While penetration of smartphones and mobile services continues to increase in Asian markets, mobile advertising is not as prevalent as is assumed. Brand owners still allocate a substantial amount of money to advertise on conventional media.

According to data from the Asia Pacific branch of the Mobile Marketing Association (MMA), the average company in Asia will spend only 7 to 10 percent of their marketing budgets on mobile advertising despite rising smartphone usage across the region.

This is particularly apparent in Indonesia as some companies increase focus on mobile advertising, but it does not necessarily translate to higher marketing dollars.

MMA Asia Pacific managing director Rohit Dadwal explained that despite an increased percentage in mobile ad spending, the format would likely end up as the third-largest ad platform in Indonesia after television and radio in the coming years due to the size and reach of conventional media in the country.

Dadwal explained that the average brand in Indonesia allocated between 14 and 15 percent of their marketing budget for mobile-based advertising and spent the remaining budget on broader platforms, such as television, which is considered the most popular advertising platform in Southeast Asia’s largest economy.

Currently, in terms of an overall advertising budget, not a lot of local brands have moved into mobile marketing, as the share has yet to reach 5 percent of the marketing industry.

“The main effect of the rise of mobile usage is that companies will start to allocate more money for mobile advertising from their budgets little by little, from 10 to 20 percent currently to about 30 percent in the near future,” Dadwal said during a recent discussion in Jakarta.

A suitable strategy for mobile marketers, he added, is not to look at the landscape as a place where mobile advertising will triumph over other media but to see both mobile and more traditional media as integrated platforms where marketing campaigns can run parallel with each other.

“It’s no secret that mobile advertising poses a threat to other forms of advertising. However, to succeed in marketing today, you shouldn’t use a completely mobile strategy. You need a marketing strategy that includes mobile because it will help you with your overall marketing objectives in the end,” Dadwal said.

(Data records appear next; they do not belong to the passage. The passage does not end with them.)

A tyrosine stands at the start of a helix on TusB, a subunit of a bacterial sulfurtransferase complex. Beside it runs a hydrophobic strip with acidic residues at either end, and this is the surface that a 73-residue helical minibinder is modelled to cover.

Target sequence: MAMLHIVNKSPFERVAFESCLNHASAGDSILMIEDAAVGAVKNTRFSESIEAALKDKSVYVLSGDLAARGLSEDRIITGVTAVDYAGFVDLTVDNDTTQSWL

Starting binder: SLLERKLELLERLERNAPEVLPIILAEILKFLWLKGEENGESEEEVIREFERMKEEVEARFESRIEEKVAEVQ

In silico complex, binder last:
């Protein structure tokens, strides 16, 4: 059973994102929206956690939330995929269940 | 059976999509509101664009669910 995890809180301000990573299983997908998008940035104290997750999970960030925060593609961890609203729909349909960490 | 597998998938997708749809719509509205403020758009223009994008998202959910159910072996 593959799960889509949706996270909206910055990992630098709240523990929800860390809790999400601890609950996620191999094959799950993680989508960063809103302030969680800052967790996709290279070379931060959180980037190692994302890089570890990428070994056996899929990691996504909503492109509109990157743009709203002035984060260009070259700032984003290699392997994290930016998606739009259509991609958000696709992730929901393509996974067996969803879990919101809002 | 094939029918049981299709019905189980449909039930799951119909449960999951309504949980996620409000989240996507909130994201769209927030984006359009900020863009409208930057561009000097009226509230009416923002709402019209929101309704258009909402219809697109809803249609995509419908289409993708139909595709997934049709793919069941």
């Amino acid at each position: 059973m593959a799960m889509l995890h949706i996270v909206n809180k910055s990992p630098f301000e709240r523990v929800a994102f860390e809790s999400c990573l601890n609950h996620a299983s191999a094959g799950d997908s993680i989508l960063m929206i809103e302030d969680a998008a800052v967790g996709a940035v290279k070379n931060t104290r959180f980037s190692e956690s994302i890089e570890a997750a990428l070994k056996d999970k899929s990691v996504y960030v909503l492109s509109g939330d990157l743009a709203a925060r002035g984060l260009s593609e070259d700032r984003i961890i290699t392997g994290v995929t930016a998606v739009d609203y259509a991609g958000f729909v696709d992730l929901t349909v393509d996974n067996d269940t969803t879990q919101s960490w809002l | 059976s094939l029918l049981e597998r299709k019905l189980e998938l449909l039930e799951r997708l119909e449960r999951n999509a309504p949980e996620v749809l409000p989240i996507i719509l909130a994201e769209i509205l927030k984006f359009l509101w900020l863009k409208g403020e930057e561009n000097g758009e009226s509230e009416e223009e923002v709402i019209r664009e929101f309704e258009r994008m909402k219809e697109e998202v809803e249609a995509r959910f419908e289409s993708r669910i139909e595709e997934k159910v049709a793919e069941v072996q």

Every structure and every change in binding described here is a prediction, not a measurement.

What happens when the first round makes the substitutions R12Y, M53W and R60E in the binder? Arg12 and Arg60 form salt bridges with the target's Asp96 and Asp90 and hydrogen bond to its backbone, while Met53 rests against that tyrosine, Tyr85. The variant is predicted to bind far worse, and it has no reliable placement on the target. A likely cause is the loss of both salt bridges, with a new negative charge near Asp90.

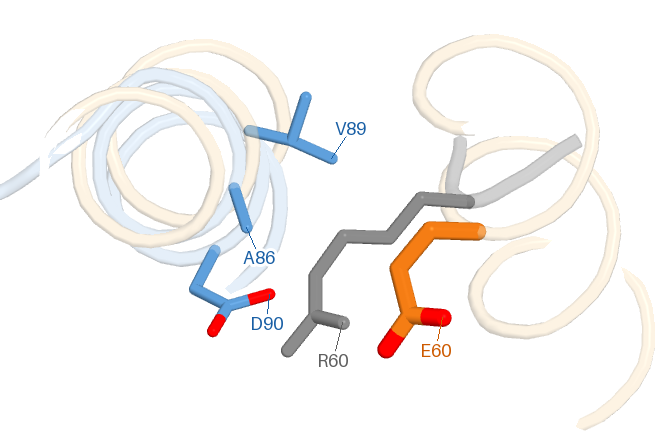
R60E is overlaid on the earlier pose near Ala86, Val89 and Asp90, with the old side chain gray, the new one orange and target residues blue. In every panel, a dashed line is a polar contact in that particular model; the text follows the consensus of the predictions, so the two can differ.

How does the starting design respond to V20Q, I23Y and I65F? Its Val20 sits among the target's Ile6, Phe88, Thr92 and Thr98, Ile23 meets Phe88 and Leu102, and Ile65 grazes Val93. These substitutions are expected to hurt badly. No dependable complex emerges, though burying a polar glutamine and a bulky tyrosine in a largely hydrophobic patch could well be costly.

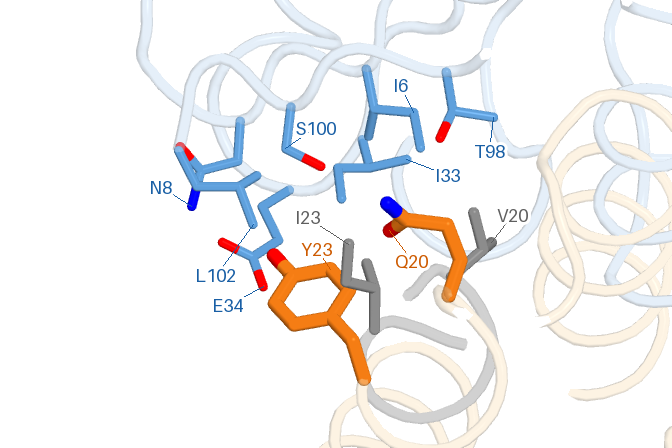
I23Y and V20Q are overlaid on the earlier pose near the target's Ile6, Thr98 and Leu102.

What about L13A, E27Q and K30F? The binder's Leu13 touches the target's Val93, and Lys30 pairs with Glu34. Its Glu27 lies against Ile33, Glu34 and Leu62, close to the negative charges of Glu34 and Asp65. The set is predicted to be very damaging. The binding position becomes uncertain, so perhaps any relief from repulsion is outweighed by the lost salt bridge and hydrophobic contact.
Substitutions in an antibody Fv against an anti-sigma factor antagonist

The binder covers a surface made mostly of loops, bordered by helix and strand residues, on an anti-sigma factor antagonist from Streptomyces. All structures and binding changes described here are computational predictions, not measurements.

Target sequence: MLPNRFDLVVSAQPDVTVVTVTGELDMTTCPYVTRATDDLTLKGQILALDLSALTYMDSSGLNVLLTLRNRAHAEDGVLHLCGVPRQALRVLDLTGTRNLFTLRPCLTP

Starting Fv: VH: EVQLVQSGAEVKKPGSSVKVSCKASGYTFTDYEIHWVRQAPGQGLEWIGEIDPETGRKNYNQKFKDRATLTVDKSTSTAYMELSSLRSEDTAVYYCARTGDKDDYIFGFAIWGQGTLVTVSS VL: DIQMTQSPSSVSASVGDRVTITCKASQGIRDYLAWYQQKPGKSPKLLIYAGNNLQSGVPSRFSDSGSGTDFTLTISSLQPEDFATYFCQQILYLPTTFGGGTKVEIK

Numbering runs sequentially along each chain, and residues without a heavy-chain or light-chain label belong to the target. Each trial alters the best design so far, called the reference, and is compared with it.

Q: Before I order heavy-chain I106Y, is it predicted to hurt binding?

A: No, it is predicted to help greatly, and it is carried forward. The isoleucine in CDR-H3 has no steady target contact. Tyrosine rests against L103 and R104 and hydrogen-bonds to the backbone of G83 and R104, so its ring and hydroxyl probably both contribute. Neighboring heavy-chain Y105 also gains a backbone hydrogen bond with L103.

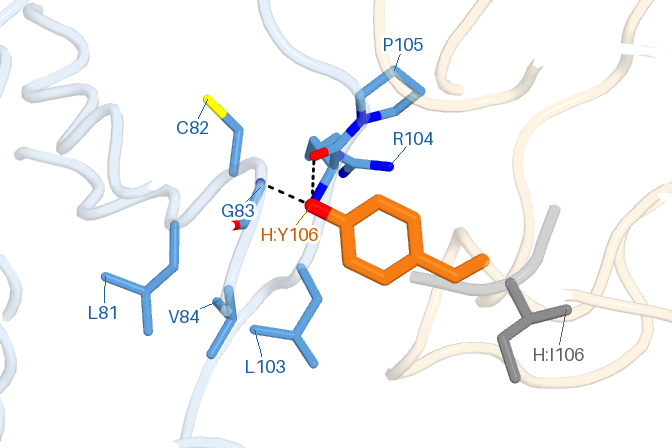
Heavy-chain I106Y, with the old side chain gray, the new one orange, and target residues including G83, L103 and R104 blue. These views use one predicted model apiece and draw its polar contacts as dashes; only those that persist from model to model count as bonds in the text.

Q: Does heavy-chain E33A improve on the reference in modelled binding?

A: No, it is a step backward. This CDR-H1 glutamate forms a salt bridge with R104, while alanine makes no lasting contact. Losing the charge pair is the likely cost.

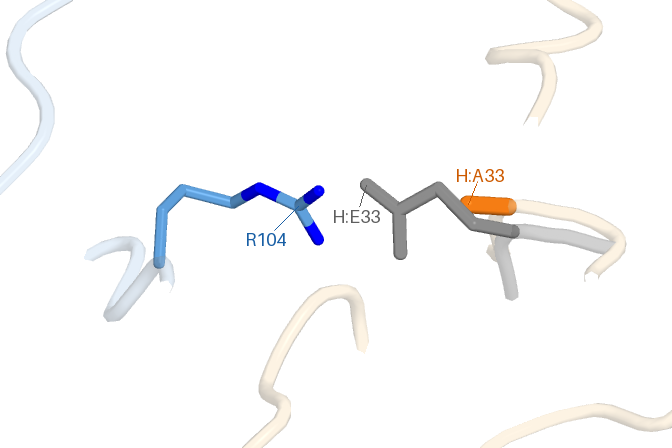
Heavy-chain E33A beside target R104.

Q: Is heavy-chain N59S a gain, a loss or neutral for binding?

Previously, client leadership partner of Mindshare Indonesia media agency Wendy Soeweno commented that brands, conventional or digital, would still focus on television and radio advertising because of the scope and range television and radio provide in Indonesia.

Television and newspapers used to be the biggest recipients of advertising spending. The tide is turning. Digital ads are poised to take 25 percent of ad spending in Indonesia by 2019 from 7.3 percent in 2015, according to forecasts by eMarketer.

Digital ads almost tripled to US$835 million in 2015 from $234.2 million in 2013 and the figure is expected to increase more than four times to $4.9 billion by 2019.

“We believe that communicating with consumers through the digital world is significant to building our brand,” corporate secretary of Unilever Indonesia Sancoyo Antarikso said recently.

Unilever, one of the country’s biggest spenders on advertising, has been intensifying the placement of its product commercials through Google’s video sharing platform YouTube.

In terms of strategies, Dadwal elaborated on how the integrated mobile-conventional approach was working currently and acknowledged that there could be a major shift to mobile marketing happening in the future.

According to a joint study by Google and Singaporean investment company Temasek, Indonesia is poised to have the fourth-largest amount of internet users in the world with 215 million people connected by 2020. Meanwhile, smartphone usage in Indonesia currently includes approximately 43 percent of the population.